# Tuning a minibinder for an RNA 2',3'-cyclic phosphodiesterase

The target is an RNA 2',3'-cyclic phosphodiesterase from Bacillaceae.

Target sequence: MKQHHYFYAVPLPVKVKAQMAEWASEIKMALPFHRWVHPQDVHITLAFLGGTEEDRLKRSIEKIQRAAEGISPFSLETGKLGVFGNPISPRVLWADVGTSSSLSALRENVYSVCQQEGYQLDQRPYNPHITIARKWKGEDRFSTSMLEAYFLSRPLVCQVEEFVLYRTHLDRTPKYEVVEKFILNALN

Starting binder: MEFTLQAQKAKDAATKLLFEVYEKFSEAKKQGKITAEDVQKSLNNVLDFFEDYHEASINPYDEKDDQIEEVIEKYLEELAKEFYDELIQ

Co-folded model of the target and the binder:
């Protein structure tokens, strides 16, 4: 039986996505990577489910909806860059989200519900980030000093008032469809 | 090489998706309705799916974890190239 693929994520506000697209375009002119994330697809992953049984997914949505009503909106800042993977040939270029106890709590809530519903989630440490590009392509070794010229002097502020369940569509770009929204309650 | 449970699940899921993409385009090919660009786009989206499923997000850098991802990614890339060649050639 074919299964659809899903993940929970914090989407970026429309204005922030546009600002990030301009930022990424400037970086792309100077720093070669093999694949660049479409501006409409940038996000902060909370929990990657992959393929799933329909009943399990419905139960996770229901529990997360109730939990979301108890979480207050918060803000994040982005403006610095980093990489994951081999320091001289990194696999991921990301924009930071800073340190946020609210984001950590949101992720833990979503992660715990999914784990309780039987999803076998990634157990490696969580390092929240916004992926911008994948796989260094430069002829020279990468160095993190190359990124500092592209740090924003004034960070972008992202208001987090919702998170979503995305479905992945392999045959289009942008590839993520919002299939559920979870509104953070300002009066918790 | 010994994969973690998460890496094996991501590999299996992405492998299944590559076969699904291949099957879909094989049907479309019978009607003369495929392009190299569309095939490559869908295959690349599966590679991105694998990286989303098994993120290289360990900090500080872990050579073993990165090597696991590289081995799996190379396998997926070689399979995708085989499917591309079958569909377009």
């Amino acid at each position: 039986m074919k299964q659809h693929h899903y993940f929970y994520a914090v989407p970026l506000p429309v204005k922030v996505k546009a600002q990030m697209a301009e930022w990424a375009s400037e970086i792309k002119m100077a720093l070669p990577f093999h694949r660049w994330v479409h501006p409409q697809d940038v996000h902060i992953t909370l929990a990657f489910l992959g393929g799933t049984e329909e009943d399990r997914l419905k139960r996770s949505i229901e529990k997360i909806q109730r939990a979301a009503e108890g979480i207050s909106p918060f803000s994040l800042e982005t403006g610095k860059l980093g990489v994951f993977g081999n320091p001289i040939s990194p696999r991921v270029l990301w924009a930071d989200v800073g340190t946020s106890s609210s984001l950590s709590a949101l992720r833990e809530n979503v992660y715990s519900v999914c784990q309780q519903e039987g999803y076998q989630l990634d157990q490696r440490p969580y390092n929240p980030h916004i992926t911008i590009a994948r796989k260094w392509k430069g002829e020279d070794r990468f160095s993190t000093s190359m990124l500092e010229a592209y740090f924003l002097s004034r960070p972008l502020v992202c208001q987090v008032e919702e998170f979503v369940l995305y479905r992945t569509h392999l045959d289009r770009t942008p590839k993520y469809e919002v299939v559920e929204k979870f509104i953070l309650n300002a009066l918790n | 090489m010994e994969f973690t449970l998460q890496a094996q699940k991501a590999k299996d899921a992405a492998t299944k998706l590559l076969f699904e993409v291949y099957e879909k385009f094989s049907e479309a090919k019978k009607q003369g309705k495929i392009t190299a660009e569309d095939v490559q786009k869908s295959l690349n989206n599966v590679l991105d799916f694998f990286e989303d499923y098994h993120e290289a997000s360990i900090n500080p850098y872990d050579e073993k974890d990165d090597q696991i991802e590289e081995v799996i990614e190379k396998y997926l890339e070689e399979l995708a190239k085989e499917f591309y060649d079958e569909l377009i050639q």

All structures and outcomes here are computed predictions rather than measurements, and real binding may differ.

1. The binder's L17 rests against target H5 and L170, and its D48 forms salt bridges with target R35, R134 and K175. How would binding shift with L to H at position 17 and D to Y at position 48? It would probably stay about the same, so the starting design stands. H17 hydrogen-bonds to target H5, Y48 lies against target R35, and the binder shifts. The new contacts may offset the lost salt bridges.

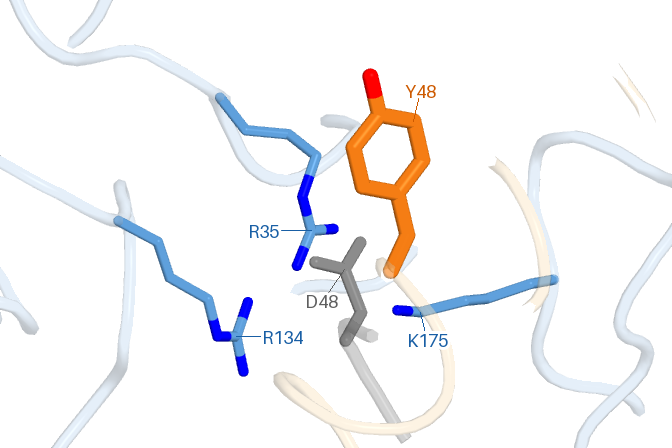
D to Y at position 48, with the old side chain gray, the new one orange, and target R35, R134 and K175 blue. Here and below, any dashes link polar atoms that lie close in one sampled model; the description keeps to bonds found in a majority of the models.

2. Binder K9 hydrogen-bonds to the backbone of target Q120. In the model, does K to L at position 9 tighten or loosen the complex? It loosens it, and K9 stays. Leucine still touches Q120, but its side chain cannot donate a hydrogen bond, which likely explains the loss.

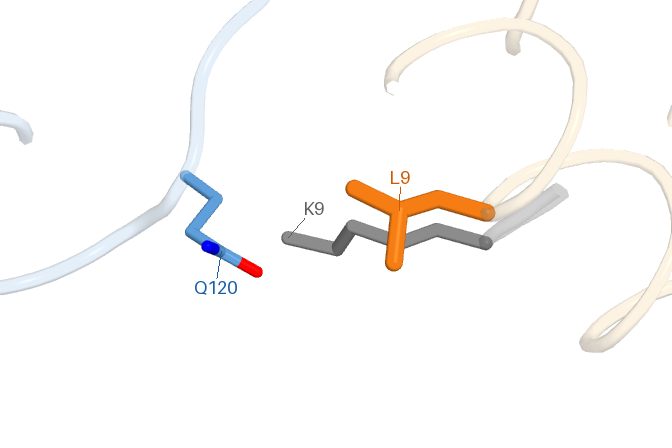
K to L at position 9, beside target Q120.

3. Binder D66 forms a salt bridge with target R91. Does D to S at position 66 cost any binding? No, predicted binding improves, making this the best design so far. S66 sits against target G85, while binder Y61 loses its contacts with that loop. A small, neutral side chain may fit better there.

=-=-=-=-=

== How to complete this task ==
All the records need to be retyped word for word, except for the pictures.

== Reply ==
# Tuning a minibinder for an RNA 2',3'-cyclic phosphodiesterase

The target is an RNA 2',3'-cyclic phosphodiesterase from Bacillaceae.

Target sequence: MKQHHYFYAVPLPVKVKAQMAEWASEIKMALPFHRWVHPQDVHITLAFLGGTEEDRLKRSIEKIQRAAEGISPFSLETGKLGVFGNPISPRVLWADVGTSSSLSALRENVYSVCQQEGYQLDQRPYNPHITIARKWKGEDRFSTSMLEAYFLSRPLVCQVEEFVLYRTHLDRTPKYEVVEKFILNALN

Starting binder: MEFTLQAQKAKDAATKLLFEVYEKFSEAKKQGKITAEDVQKSLNNVLDFFEDYHEASINPYDEKDDQIEEVIEKYLEELAKEFYDELIQ

Co-folded model of the target and the binder:
């Protein structure tokens, strides 16, 4: 039986996505990577489910909806860059989200519900980030000093008032469809 | 090489998706309705799916974890190239 693929994520506000697209375009002119994330697809992953049984997914949505009503909106800042993977040939270029106890709590809530519903989630440490590009392509070794010229002097502020369940569509770009929204309650 | 449970699940899921993409385009090919660009786009989206499923997000850098991802990614890339060649050639 074919299964659809899903993940929970914090989407970026429309204005922030546009600002990030301009930022990424400037970086792309100077720093070669093999694949660049479409501006409409940038996000902060909370929990990657992959393929799933329909009943399990419905139960996770229901529990997360109730939990979301108890979480207050918060803000994040982005403006610095980093990489994951081999320091001289990194696999991921990301924009930071800073340190946020609210984001950590949101992720833990979503992660715990999914784990309780039987999803076998990634157990490696969580390092929240916004992926911008994948796989260094430069002829020279990468160095993190190359990124500092592209740090924003004034960070972008992202208001987090919702998170979503995305479905992945392999045959289009942008590839993520919002299939559920979870509104953070300002009066918790 | 010994994969973690998460890496094996991501590999299996992405492998299944590559076969699904291949099957879909094989049907479309019978009607003369495929392009190299569309095939490559869908295959690349599966590679991105694998990286989303098994993120290289360990900090500080872990050579073993990165090597696991590289081995799996190379396998997926070689399979995708085989499917591309079958569909377009």
């Amino acid at each position: 039986m074919k299964q659809h693929h899903y993940f929970y994520a914090v989407p970026l506000p429309v204005k922030v996505k546009a600002q990030m697209a301009e930022w990424a375009s400037e970086i792309k002119m100077a720093l070669p990577f093999h694949r660049w994330v479409h501006p409409q697809d940038v996000h902060i992953t909370l929990a990657f489910l992959g393929g799933t049984e329909e009943d399990r997914l419905k139960r996770s949505i229901e529990k997360i909806q109730r939990a979301a009503e108890g979480i207050s909106p918060f803000s994040l800042e982005t403006g610095k860059l980093g990489v994951f993977g081999n320091p001289i040939s990194p696999r991921v270029l990301w924009a930071d989200v800073g340190t946020s106890s609210s984001l950590s709590a949101l992720r833990e809530n979503v992660y715990s519900v999914c784990q309780q519903e039987g999803y076998q989630l990634d157990q490696r440490p969580y390092n929240p980030h916004i992926t911008i590009a994948r796989k260094w392509k430069g002829e020279d070794r990468f160095s993190t000093s190359m990124l500092e010229a592209y740090f924003l002097s004034r960070p972008l502020v992202c208001q987090v008032e919702e998170f979503v369940l995305y479905r992945t569509h392999l045959d289009r770009t942008p590839k993520y469809e919002v299939v559920e929204k979870f509104i953070l309650n300002a009066l918790n | 090489m010994e994969f973690t449970l998460q890496a094996q699940k991501a590999k299996d899921a992405a492998t299944k998706l590559l076969f699904e993409v291949y099957e879909k385009f094989s049907e479309a090919k019978k009607q003369g309705k495929i392009t190299a660009e569309d095939v490559q786009k869908s295959l690349n989206n599966v590679l991105d799916f694998f990286e989303d499923y098994h993120e290289a997000s360990i900090n500080p850098y872990d050579e073993k974890d990165d090597q696991i991802e590289e081995v799996i990614e190379k396998y997926l890339e070689e399979l995708a190239k085989e499917f591309y060649d079958e569909l377009i050639q």

All structures and outcomes here are computed predictions rather than measurements, and real binding may differ.

1. The binder's L17 rests against target H5 and L170, and its D48 forms salt bridges with target R35, R134 and K175. How would binding shift with L to H at position 17 and D to Y at position 48? It would probably stay about the same, so the starting design stands. H17 hydrogen-bonds to target H5, Y48 lies against target R35, and the binder shifts. The new contacts may offset the lost salt bridges.

D to Y at position 48, with the old side chain gray, the new one orange, and target R35, R134 and K175 blue. Here and below, any dashes link polar atoms that lie close in one sampled model; the description keeps to bonds found in a majority of the models.

2. Binder K9 hydrogen-bonds to the backbone of target Q120. In the model, does K to L at position 9 tighten or loosen the complex? It loosens it, and K9 stays. Leucine still touches Q120, but its side chain cannot donate a hydrogen bond, which likely explains the loss.

K to L at position 9, beside target Q120.

3. Binder D66 forms a salt bridge with target R91. Does D to S at position 66 cost any binding? No, predicted binding improves, making this the best design so far. S66 sits against target G85, while binder Y61 loses its contacts with that loop. A small, neutral side chain may fit better there.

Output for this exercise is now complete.